Could the records be returned exactly, with the pictures left out?

> Exercise data:
--- START ---
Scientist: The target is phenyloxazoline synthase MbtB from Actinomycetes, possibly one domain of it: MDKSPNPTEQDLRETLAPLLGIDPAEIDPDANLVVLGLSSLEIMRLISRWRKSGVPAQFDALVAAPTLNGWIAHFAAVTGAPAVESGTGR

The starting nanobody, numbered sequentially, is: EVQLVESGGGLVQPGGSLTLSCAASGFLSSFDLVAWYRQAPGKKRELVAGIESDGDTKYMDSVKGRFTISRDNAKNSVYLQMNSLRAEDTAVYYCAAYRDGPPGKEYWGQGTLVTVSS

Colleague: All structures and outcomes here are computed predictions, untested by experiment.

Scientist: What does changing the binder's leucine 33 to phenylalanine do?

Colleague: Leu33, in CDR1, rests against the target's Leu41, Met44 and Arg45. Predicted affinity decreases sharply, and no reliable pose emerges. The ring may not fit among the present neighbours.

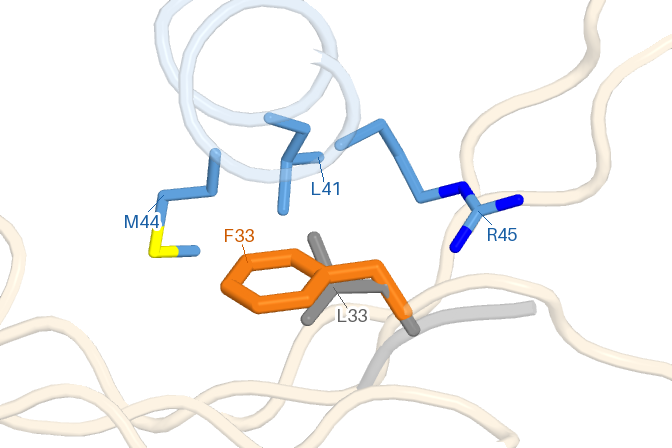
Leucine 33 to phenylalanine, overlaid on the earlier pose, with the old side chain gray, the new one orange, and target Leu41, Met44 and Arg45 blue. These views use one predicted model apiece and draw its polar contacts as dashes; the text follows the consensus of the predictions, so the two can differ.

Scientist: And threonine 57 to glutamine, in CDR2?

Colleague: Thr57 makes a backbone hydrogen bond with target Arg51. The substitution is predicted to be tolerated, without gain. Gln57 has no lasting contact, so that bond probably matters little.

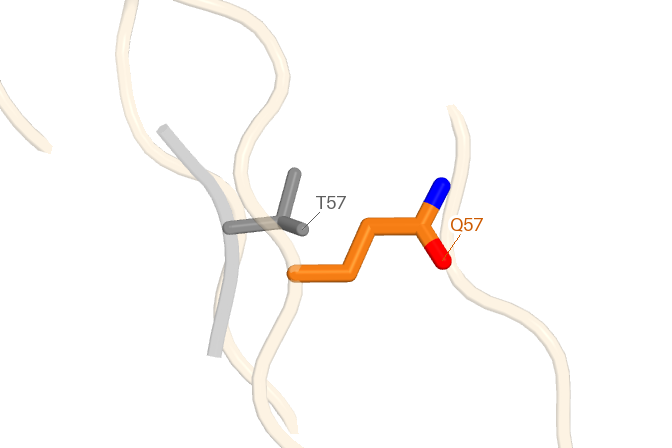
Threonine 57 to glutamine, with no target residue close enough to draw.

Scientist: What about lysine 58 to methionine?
--- END ---
> Written reply:
Scientist: The target is phenyloxazoline synthase MbtB from Actinomycetes, possibly one domain of it: MDKSPNPTEQDLRETLAPLLGIDPAEIDPDANLVVLGLSSLEIMRLISRWRKSGVPAQFDALVAAPTLNGWIAHFAAVTGAPAVESGTGR

The starting nanobody, numbered sequentially, is: EVQLVESGGGLVQPGGSLTLSCAASGFLSSFDLVAWYRQAPGKKRELVAGIESDGDTKYMDSVKGRFTISRDNAKNSVYLQMNSLRAEDTAVYYCAAYRDGPPGKEYWGQGTLVTVSS

Colleague: All structures and outcomes here are computed predictions, untested by experiment.

Scientist: What does changing the binder's leucine 33 to phenylalanine do?

Colleague: Leu33, in CDR1, rests against the target's Leu41, Met44 and Arg45. Predicted affinity decreases sharply, and no reliable pose emerges. The ring may not fit among the present neighbours.

Leucine 33 to phenylalanine, overlaid on the earlier pose, with the old side chain gray, the new one orange, and target Leu41, Met44 and Arg45 blue. These views use one predicted model apiece and draw its polar contacts as dashes; the text follows the consensus of the predictions, so the two can differ.

Scientist: And threonine 57 to glutamine, in CDR2?

Colleague: Thr57 makes a backbone hydrogen bond with target Arg51. The substitution is predicted to be tolerated, without gain. Gln57 has no lasting contact, so that bond probably matters little.

Threonine 57 to glutamine, with no target residue close enough to draw.

Scientist: What about lysine 58 to methionine?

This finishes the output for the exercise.